I’m hardly expert on this issue given that I’m stuck with my own non-linear model, but I see two improvements that will get yours to fit.
1) Strengthen the prior on “lambda”
\mathcal{N}(-1,10) is pretty weak, and as I understand it non-linear models need extra attention to the prior specification in order to converge. How you go about this might be a bit more challenging. It’s clear how to proceed if, say, lambda = 10
is biologically unreasonable in your study system. But if those extreme values are plausible, others would have to weigh in.

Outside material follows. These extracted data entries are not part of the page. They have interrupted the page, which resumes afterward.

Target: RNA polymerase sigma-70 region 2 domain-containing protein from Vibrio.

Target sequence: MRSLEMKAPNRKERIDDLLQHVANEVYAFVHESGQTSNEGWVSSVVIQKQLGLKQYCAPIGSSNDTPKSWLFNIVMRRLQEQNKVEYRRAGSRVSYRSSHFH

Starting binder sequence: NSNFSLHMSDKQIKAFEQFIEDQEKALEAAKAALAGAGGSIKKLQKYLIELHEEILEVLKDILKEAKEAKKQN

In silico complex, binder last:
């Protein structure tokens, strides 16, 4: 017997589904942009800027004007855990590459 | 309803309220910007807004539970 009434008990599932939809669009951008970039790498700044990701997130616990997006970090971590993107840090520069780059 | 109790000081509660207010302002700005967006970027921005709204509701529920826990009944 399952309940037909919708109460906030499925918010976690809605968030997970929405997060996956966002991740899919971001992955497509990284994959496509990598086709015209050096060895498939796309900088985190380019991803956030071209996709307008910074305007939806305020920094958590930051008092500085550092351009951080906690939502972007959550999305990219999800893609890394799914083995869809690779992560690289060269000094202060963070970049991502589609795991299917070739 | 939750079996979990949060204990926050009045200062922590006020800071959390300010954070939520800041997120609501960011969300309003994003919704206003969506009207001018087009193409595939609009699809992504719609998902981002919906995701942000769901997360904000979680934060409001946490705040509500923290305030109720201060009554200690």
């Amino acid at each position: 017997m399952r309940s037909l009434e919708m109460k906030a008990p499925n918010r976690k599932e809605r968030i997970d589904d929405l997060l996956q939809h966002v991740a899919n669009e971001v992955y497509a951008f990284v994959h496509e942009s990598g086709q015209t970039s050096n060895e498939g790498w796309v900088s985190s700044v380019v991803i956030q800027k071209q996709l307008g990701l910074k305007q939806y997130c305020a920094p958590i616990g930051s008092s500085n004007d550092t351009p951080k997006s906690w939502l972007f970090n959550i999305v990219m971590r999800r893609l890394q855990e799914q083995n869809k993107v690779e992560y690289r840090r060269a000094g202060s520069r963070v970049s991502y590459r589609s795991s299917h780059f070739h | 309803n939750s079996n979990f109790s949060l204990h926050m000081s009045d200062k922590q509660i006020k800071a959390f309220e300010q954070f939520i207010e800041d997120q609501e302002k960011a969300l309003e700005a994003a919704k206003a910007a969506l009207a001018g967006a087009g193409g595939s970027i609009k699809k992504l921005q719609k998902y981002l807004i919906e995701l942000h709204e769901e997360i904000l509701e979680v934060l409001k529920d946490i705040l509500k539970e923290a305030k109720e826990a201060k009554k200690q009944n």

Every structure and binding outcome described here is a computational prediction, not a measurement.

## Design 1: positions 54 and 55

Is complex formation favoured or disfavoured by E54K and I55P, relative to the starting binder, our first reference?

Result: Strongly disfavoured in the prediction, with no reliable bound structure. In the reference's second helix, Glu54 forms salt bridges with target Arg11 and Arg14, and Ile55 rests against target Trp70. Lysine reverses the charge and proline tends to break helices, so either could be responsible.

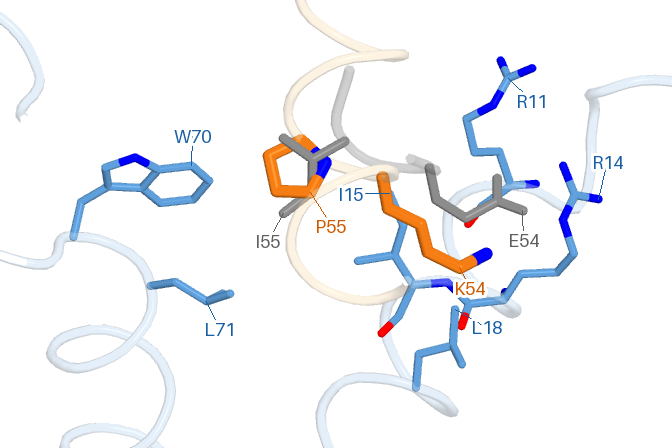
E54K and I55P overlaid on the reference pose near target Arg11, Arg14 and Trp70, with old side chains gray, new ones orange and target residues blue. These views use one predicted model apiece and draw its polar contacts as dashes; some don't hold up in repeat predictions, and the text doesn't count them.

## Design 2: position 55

2) Rescale model parameters
From another post, @paul.buerkner recommends:
Putting the two together, I come to:
fit_lactin <- brm(
bf(growthrate ~ exp(rho*temperature) - exp(rho*TmaxSC*10 - (TmaxSC*10-temperature)/delta) + lambdaSC/10,
rho ~ 1,
TmaxSC ~ 1,
delta ~ 1,
lambdaSC ~ 1,
nl = TRUE),
data = ryandata, family = gaussian(),
prior = c(
prior(normal(0.1,10), nlpar = "rho"),
prior(normal(4.2,1.0), nlpar = "TmaxSC", lb = 0.1, ub = 5.0),
prior(normal(7,10), nlpar = "delta"),
prior(normal(-10,2), nlpar = "lambdaSC")
),
warmup = 5000, iter = 10000, chains = 2, cores = 2,
control = list(adapt_delta = 0.95)
)
You can see that I’ve just multiplied Tmax
and divided lambda
—both in the model formula and in the priors—to bring them onto a similar order of magnitude as the other parameters. I append “SC” as a suffix to remind myself that the posteriors for these parameters need to be back-transformed. Although it’s a bit harder to see because of this scaling, I’ve also dramatically narrowed the prior on lambda
. This fits reasonably quickly and gives the following:
Population-Level Effects:
Estimate Est.Error l-95% CI
rho_Intercept 0.08 0.01 0.07
TmaxSC_Intercept 4.38 0.01 4.35
delta_Intercept 7.07 0.56 5.94
lambdaSC_Intercept -9.52 0.62 -10.52
u-95% CI Eff.Sample Rhat
rho_Intercept 0.09 1902 1.00
TmaxSC_Intercept 4.40 3831 1.00
delta_Intercept 8.03 2010 1.00
lambdaSC_Intercept -8.01 2593 1.00
Family Specific Parameters:
Estimate Est.Error l-95% CI u-95% CI
sigma 0.17 0.02 0.14 0.22
Eff.Sample Rhat
sigma 4260 1.00
These correspond (after backtransforming the “SC” parameters) quite nicely to the estimates from nls
:
Parameters:
Estimate Std. Error t value Pr(>|t|)
rho 0.073298 0.006612 11.086 2.57e-13 ***
Tmax 43.789369 0.148651 294.579 < 2e-16 ***
delta 6.928933 0.858966 8.067 1.13e-09 ***
lambda -0.980015 0.044927 -21.813 < 2e-16 ***
I hope this helps in your case, but so far these “tricks” haven’t gotten me out of my issue. I would also be keen to learn about the strategies for re-parameterization. I also haven’t been able to find specific, practical suggestions on this front. Perhaps these strategies could help you make use of weaker priors that you may have to use when fitting other data to this model.